Records for the exercise:
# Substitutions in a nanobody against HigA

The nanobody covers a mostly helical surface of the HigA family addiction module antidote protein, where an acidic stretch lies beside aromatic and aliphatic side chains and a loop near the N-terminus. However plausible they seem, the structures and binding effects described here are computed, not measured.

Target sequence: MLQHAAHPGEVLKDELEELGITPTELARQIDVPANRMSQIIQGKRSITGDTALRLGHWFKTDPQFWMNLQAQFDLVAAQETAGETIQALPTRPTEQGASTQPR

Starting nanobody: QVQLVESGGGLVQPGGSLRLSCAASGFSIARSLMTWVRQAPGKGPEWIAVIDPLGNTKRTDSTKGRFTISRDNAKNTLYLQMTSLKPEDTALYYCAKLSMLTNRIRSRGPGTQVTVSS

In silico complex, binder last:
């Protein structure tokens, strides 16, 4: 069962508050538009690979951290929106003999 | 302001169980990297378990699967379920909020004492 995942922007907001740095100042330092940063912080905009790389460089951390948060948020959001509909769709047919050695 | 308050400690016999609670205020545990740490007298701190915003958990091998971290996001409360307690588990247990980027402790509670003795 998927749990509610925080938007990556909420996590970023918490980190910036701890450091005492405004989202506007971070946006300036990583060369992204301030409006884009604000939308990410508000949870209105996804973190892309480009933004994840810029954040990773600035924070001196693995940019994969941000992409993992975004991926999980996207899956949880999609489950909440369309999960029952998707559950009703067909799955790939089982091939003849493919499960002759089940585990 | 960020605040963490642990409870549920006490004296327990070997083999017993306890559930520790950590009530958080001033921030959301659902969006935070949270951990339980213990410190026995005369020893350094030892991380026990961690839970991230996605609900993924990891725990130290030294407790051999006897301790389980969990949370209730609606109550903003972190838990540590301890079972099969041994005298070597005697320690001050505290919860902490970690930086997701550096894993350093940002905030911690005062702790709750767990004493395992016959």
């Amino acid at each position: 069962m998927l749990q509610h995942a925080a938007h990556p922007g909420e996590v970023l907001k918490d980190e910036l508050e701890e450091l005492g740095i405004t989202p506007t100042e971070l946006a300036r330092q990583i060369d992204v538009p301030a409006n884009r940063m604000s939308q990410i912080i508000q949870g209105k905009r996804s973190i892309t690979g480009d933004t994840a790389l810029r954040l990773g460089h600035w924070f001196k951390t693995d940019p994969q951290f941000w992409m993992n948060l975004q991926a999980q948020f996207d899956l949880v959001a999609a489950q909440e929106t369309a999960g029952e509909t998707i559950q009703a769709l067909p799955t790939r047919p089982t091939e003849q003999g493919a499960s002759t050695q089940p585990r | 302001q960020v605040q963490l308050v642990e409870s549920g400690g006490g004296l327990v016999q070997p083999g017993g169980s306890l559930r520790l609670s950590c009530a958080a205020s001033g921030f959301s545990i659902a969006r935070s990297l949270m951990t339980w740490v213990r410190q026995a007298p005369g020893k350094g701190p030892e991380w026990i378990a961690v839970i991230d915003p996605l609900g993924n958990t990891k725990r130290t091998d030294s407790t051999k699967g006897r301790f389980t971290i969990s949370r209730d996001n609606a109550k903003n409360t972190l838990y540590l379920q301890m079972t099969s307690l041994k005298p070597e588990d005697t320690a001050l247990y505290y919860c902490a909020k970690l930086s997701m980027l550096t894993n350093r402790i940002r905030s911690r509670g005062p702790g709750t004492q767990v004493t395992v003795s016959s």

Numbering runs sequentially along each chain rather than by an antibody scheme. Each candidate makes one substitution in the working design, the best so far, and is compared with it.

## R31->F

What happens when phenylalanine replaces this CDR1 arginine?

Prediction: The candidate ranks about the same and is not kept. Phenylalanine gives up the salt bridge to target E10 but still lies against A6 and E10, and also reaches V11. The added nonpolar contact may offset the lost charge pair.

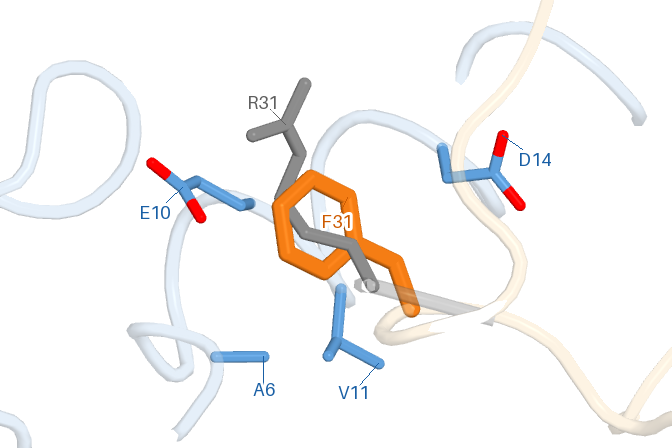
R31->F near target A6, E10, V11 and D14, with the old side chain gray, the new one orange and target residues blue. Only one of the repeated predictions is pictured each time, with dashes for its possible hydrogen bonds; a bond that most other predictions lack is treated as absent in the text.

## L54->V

--

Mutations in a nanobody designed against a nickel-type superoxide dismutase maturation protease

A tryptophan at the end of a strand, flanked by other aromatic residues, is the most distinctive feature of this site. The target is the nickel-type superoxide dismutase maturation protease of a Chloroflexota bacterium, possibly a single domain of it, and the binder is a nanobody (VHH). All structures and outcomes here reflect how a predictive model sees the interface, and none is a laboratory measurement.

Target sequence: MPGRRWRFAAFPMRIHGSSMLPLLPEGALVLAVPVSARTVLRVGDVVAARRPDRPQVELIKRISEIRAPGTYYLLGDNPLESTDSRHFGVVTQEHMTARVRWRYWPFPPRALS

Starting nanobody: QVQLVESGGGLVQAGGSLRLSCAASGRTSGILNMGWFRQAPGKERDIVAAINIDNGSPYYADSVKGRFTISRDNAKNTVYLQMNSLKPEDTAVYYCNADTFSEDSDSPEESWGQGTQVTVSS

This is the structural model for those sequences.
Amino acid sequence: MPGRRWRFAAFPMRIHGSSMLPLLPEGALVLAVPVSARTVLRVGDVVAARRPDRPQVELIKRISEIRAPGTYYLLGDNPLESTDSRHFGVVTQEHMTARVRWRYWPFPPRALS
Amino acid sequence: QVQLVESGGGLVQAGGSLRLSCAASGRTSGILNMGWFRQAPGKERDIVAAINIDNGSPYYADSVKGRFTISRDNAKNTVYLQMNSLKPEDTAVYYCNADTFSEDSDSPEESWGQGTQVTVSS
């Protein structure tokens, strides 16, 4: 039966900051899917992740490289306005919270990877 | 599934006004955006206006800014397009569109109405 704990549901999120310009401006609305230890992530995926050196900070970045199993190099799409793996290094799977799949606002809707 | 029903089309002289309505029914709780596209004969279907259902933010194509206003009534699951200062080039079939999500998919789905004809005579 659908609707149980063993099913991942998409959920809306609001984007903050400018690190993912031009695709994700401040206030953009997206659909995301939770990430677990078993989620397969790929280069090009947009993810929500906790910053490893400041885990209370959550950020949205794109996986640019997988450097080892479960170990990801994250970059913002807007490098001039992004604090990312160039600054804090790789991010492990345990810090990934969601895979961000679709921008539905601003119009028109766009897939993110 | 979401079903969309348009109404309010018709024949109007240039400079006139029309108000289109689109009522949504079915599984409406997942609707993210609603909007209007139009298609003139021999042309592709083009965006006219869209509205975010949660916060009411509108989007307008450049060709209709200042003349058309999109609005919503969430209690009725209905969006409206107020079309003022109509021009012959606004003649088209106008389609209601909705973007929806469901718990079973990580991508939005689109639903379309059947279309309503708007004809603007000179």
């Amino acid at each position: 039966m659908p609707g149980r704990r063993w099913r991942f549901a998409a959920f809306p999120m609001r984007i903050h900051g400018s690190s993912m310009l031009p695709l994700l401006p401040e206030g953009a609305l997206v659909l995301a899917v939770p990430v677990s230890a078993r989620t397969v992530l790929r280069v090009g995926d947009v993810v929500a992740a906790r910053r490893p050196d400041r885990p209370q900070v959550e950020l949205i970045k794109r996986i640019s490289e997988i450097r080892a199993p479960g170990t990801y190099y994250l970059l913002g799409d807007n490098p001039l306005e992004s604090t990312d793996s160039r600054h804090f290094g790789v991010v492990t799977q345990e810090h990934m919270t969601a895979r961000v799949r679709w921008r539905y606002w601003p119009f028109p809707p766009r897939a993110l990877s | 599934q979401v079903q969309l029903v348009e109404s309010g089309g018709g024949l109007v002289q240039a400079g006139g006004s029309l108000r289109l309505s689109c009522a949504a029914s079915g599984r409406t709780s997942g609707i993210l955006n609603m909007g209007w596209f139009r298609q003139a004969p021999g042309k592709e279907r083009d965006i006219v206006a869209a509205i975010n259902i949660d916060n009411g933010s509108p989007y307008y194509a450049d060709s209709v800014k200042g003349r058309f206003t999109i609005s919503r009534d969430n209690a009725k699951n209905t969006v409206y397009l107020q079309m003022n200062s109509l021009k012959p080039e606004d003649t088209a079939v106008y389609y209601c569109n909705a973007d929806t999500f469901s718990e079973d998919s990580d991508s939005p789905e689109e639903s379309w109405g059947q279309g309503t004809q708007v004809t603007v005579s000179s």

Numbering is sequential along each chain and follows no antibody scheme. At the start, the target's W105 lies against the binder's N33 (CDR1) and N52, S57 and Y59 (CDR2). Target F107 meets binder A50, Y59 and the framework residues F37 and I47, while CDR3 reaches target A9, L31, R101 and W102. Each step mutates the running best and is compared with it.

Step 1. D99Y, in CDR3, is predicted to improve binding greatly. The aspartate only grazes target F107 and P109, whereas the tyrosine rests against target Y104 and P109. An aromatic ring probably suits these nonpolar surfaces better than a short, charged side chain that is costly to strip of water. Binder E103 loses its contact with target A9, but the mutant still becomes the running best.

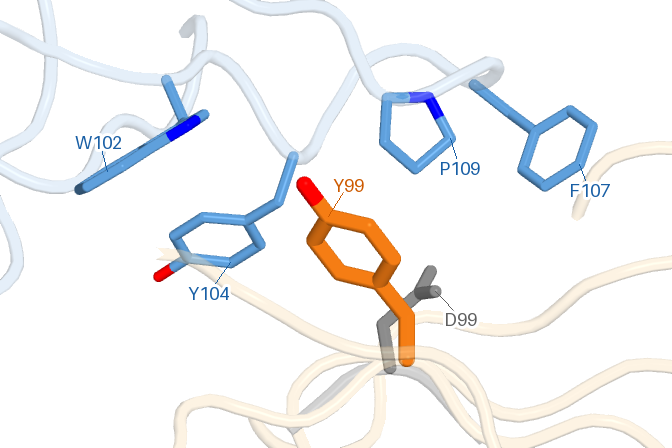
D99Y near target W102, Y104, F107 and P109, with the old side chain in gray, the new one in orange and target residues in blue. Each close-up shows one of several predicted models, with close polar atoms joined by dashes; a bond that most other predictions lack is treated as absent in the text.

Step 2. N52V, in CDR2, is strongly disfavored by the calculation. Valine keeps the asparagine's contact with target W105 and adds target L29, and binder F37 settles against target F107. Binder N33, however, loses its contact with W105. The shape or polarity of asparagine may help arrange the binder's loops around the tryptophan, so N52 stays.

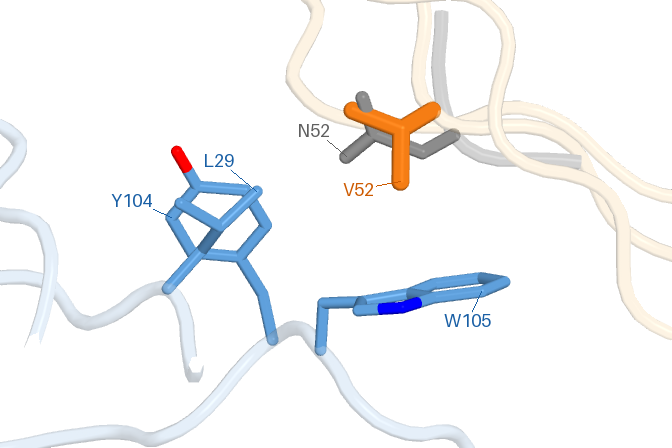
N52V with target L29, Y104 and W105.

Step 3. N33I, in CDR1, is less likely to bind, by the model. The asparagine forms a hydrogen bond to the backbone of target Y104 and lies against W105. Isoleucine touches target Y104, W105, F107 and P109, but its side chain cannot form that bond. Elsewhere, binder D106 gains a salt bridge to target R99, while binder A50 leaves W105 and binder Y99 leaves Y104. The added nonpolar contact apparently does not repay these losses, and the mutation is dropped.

Required work: Using the listing above, work out how many lines include the word "QVQLVESGGGLVQAGGSLRLSCAASGRTSGILNMGWFRQAPGKERDIVAAINIDNGSPYYADSVKGRFTISRDNAKNTVYLQMNSLKPEDTAVYYCNADTFSEDSDSPEESWGQGTQVTVSS", and report that number alone.

Answer to this exercise: 2